Entries supplied
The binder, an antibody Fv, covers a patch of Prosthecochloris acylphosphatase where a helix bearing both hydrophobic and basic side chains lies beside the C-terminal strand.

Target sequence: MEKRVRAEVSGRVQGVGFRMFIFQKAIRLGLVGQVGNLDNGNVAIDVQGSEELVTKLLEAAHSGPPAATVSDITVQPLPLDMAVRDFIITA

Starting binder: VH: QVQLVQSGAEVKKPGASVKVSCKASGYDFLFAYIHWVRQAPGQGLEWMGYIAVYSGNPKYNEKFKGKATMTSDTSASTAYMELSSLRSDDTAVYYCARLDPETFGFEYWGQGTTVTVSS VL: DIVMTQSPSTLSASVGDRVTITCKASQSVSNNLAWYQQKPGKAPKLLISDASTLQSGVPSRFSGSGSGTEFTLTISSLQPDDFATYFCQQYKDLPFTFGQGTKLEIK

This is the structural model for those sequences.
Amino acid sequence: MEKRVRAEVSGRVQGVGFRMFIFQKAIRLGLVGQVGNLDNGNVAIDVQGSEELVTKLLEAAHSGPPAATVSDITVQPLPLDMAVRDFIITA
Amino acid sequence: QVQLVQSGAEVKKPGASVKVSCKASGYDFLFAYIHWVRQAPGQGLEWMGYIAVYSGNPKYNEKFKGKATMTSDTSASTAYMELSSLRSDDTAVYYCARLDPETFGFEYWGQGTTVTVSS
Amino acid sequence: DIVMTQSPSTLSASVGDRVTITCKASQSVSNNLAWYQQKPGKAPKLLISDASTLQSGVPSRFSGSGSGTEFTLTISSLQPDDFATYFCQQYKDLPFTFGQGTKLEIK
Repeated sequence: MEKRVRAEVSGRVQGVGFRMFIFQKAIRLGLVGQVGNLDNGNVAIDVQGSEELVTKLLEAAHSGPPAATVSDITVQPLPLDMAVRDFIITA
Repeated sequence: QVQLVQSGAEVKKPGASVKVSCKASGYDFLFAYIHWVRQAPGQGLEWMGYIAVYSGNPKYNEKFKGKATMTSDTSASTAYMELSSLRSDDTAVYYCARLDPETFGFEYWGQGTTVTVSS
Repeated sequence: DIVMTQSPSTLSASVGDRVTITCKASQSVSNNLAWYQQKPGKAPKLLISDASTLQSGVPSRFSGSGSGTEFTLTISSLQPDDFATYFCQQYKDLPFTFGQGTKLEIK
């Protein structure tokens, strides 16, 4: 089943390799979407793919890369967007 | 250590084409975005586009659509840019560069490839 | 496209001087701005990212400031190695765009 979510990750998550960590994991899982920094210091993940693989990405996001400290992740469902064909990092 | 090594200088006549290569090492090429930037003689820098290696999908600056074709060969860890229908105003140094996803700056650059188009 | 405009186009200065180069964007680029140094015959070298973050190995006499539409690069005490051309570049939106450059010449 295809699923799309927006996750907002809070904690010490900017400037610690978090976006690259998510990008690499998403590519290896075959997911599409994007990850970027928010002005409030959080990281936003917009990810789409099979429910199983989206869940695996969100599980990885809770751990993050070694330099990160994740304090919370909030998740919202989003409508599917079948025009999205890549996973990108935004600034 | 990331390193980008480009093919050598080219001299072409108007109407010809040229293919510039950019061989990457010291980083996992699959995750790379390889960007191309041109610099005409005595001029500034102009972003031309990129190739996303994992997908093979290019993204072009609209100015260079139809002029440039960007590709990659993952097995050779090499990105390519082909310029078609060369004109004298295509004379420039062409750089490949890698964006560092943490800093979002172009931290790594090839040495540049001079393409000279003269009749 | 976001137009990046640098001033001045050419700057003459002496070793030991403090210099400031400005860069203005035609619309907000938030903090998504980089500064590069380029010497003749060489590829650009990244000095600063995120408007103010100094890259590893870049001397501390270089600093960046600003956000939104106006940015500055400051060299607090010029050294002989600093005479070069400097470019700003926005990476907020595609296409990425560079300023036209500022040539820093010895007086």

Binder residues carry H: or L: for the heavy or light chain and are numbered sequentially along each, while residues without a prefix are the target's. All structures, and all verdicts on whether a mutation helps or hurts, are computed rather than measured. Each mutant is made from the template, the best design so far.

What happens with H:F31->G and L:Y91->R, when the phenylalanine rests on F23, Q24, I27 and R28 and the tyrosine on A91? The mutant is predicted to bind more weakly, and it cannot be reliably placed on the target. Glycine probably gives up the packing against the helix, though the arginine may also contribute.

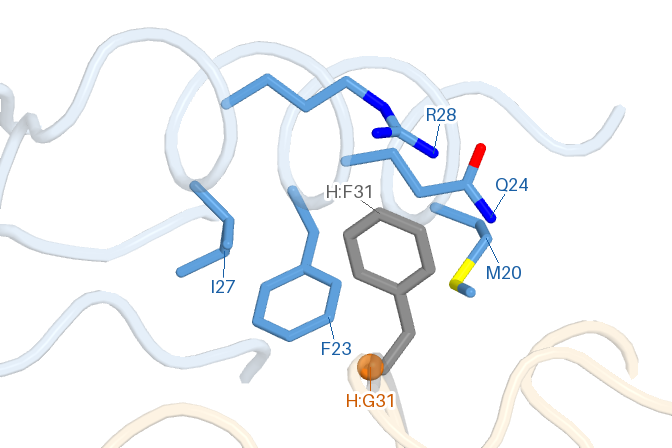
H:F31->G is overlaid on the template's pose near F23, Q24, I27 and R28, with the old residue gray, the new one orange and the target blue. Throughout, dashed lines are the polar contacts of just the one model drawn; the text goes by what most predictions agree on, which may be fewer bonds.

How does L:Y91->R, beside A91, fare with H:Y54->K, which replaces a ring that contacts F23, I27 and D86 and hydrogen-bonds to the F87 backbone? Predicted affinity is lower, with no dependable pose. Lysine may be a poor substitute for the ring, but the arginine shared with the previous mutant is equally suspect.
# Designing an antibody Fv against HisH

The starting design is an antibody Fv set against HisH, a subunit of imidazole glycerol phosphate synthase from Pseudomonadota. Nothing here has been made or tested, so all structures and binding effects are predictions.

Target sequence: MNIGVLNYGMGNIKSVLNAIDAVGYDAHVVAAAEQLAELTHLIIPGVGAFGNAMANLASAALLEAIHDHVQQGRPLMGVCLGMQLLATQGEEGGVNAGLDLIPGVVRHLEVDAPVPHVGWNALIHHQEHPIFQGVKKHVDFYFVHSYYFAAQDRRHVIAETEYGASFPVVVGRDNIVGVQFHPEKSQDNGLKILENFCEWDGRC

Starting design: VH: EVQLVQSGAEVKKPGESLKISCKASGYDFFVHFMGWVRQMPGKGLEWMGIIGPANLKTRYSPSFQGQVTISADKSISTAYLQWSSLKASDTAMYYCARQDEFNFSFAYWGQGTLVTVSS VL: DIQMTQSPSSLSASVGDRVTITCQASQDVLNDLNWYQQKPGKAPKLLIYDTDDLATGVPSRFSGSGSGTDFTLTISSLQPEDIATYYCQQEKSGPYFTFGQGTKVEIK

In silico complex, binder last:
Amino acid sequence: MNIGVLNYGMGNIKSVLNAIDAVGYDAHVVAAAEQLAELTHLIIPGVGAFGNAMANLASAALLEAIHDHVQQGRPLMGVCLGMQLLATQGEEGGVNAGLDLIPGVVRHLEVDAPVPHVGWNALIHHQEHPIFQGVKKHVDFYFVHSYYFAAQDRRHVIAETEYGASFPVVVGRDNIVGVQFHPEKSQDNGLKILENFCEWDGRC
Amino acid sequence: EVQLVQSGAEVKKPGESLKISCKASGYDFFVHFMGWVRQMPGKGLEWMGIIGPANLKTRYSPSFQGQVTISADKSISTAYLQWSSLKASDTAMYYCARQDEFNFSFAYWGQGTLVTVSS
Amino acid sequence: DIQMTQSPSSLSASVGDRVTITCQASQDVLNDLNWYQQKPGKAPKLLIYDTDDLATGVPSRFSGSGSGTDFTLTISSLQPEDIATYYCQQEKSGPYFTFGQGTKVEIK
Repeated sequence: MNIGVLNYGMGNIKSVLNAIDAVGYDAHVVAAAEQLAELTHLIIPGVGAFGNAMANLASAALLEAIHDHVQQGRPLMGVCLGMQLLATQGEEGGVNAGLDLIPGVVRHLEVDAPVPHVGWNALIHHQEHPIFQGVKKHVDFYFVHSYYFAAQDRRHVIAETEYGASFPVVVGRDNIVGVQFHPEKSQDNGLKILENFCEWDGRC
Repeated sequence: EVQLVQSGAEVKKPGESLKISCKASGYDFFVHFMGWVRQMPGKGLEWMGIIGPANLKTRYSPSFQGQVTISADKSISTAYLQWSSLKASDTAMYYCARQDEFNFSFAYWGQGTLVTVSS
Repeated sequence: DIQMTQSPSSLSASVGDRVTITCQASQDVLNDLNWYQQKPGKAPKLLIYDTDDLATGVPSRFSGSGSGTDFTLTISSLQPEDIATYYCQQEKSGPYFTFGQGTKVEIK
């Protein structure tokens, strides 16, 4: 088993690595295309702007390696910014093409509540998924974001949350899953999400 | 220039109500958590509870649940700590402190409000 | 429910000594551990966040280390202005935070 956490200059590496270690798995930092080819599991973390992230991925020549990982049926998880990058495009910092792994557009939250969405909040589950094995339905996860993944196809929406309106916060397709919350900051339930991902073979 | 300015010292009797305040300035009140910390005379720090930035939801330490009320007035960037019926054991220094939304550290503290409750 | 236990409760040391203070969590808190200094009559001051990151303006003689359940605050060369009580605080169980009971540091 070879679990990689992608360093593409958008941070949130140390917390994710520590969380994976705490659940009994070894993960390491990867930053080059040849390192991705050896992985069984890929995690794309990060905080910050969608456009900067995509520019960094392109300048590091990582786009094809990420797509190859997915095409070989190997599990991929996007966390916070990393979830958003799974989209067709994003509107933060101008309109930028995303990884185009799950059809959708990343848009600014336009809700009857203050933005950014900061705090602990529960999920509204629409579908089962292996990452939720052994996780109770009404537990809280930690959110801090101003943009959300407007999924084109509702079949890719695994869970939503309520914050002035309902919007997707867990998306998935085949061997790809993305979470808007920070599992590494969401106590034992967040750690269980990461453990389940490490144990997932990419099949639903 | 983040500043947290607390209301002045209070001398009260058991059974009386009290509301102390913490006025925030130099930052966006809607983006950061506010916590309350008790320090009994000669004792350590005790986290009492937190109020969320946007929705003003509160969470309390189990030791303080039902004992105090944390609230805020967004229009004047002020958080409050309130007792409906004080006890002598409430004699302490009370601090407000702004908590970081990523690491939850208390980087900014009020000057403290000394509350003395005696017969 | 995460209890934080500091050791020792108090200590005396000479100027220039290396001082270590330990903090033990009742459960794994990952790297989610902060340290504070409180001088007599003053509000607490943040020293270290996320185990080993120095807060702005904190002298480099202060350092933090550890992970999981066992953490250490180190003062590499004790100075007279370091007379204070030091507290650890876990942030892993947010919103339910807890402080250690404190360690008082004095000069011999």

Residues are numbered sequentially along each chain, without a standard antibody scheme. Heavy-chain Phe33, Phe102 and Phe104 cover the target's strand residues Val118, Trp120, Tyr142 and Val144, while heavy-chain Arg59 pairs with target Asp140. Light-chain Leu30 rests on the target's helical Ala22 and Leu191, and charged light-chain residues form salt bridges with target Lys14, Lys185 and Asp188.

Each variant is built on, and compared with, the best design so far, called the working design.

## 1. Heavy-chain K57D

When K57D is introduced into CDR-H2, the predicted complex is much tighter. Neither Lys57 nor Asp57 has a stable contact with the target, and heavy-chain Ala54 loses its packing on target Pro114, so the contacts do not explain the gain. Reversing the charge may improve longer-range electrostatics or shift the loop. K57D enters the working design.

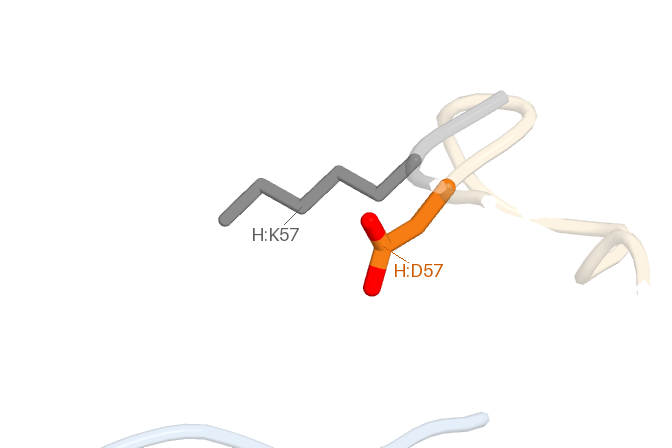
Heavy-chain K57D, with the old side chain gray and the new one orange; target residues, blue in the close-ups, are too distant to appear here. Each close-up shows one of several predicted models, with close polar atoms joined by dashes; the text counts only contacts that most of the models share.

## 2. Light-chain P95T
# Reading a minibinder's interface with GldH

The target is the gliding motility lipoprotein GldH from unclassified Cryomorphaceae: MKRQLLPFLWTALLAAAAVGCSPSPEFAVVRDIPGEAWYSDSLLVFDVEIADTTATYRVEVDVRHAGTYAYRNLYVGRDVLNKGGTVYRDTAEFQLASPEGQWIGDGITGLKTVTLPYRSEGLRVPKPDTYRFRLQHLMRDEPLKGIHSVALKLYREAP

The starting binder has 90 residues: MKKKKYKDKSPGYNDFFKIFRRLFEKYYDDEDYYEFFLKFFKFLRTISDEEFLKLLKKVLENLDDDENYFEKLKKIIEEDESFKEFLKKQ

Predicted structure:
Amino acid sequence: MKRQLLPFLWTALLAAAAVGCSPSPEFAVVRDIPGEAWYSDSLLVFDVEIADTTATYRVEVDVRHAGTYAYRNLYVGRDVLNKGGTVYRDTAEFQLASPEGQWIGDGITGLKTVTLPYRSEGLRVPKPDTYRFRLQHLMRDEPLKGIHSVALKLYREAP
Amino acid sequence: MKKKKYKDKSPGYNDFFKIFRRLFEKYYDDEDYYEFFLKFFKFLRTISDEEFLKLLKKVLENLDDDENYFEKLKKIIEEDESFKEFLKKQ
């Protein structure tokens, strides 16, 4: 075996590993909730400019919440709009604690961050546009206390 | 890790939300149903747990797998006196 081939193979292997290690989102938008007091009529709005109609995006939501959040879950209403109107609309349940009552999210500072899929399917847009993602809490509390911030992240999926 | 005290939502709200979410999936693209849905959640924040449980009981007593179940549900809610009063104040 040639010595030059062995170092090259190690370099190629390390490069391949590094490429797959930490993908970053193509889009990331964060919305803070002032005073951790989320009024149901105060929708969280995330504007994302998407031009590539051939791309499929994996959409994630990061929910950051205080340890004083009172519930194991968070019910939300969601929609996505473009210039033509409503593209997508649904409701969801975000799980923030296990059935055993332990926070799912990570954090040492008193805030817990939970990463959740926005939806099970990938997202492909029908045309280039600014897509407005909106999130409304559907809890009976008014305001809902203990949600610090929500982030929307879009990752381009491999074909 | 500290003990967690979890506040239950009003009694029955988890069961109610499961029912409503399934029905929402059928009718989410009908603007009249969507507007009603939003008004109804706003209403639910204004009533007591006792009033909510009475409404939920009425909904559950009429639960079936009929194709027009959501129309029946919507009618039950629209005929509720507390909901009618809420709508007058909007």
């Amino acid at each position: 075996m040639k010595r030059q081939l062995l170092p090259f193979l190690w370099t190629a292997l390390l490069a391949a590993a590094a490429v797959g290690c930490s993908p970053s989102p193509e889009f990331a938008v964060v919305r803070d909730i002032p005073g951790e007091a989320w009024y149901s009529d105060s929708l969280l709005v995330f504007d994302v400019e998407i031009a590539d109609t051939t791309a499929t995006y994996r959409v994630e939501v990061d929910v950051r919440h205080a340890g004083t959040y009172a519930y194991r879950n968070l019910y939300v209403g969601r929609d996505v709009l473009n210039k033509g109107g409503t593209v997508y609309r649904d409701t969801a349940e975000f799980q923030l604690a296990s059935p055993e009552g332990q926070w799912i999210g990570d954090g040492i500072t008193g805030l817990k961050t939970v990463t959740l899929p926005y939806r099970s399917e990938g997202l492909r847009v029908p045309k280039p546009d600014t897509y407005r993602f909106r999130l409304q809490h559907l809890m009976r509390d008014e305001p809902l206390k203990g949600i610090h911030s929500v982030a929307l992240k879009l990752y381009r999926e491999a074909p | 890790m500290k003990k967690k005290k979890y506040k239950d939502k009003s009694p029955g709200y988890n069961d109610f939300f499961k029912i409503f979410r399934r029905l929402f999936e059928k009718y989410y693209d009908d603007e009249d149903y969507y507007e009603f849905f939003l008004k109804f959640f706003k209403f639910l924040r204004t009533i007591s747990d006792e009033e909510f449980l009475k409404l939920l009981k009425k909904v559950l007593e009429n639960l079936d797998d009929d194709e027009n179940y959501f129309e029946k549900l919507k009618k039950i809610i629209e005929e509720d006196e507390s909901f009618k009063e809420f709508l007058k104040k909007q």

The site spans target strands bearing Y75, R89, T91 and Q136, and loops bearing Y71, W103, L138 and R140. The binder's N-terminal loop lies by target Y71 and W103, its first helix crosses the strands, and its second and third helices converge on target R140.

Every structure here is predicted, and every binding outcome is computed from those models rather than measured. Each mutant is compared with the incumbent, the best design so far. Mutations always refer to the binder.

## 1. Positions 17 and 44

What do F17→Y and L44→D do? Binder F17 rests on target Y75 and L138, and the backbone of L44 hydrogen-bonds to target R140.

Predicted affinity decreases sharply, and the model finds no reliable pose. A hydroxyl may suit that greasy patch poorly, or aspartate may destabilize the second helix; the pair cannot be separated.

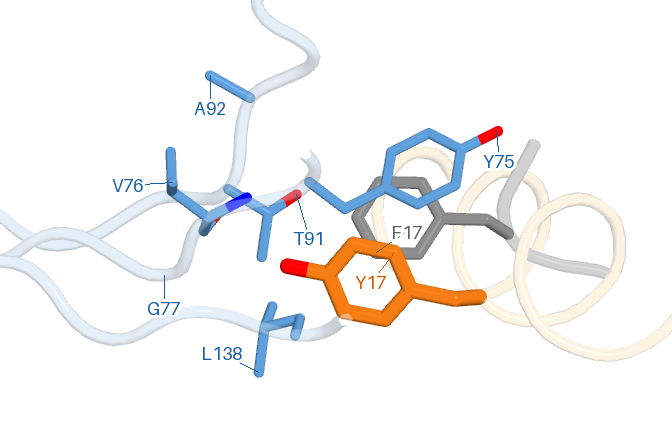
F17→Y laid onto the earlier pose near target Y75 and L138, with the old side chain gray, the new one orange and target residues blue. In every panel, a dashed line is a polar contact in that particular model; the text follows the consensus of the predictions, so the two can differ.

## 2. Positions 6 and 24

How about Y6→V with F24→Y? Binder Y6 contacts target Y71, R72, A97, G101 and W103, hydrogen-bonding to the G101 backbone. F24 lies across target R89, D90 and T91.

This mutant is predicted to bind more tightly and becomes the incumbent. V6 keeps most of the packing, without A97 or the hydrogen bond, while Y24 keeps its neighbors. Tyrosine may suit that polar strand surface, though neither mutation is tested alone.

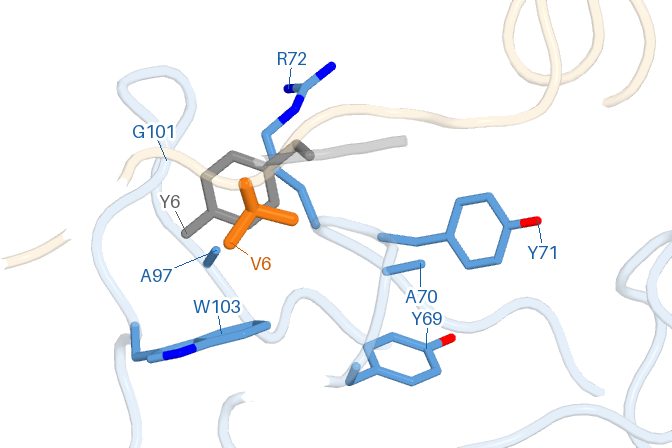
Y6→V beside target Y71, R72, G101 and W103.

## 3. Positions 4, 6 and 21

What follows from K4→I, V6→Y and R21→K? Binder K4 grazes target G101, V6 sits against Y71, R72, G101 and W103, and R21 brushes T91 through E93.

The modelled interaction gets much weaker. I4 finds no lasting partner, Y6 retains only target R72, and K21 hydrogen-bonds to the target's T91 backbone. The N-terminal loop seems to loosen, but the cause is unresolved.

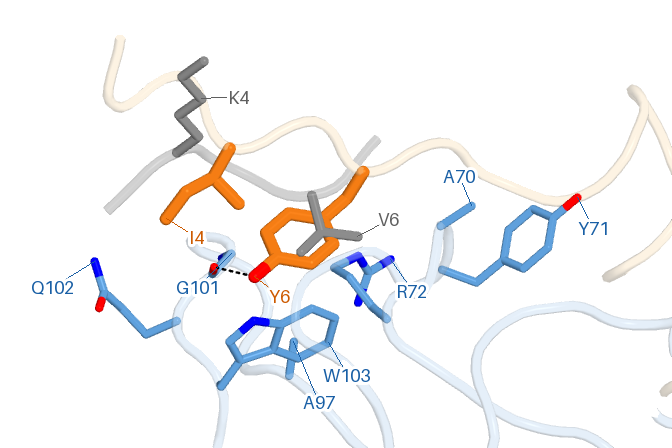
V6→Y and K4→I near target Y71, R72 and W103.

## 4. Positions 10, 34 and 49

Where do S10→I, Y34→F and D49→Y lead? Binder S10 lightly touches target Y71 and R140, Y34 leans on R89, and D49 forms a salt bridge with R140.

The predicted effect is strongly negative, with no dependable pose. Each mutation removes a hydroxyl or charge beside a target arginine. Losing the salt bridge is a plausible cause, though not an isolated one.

What you have to do
Using the listing, collect all lines in which the string "Positions" is found.

Solution below
## 1. Positions 17 and 44
## 2. Positions 6 and 24
## 3. Positions 4, 6 and 21
## 4. Positions 10, 34 and 49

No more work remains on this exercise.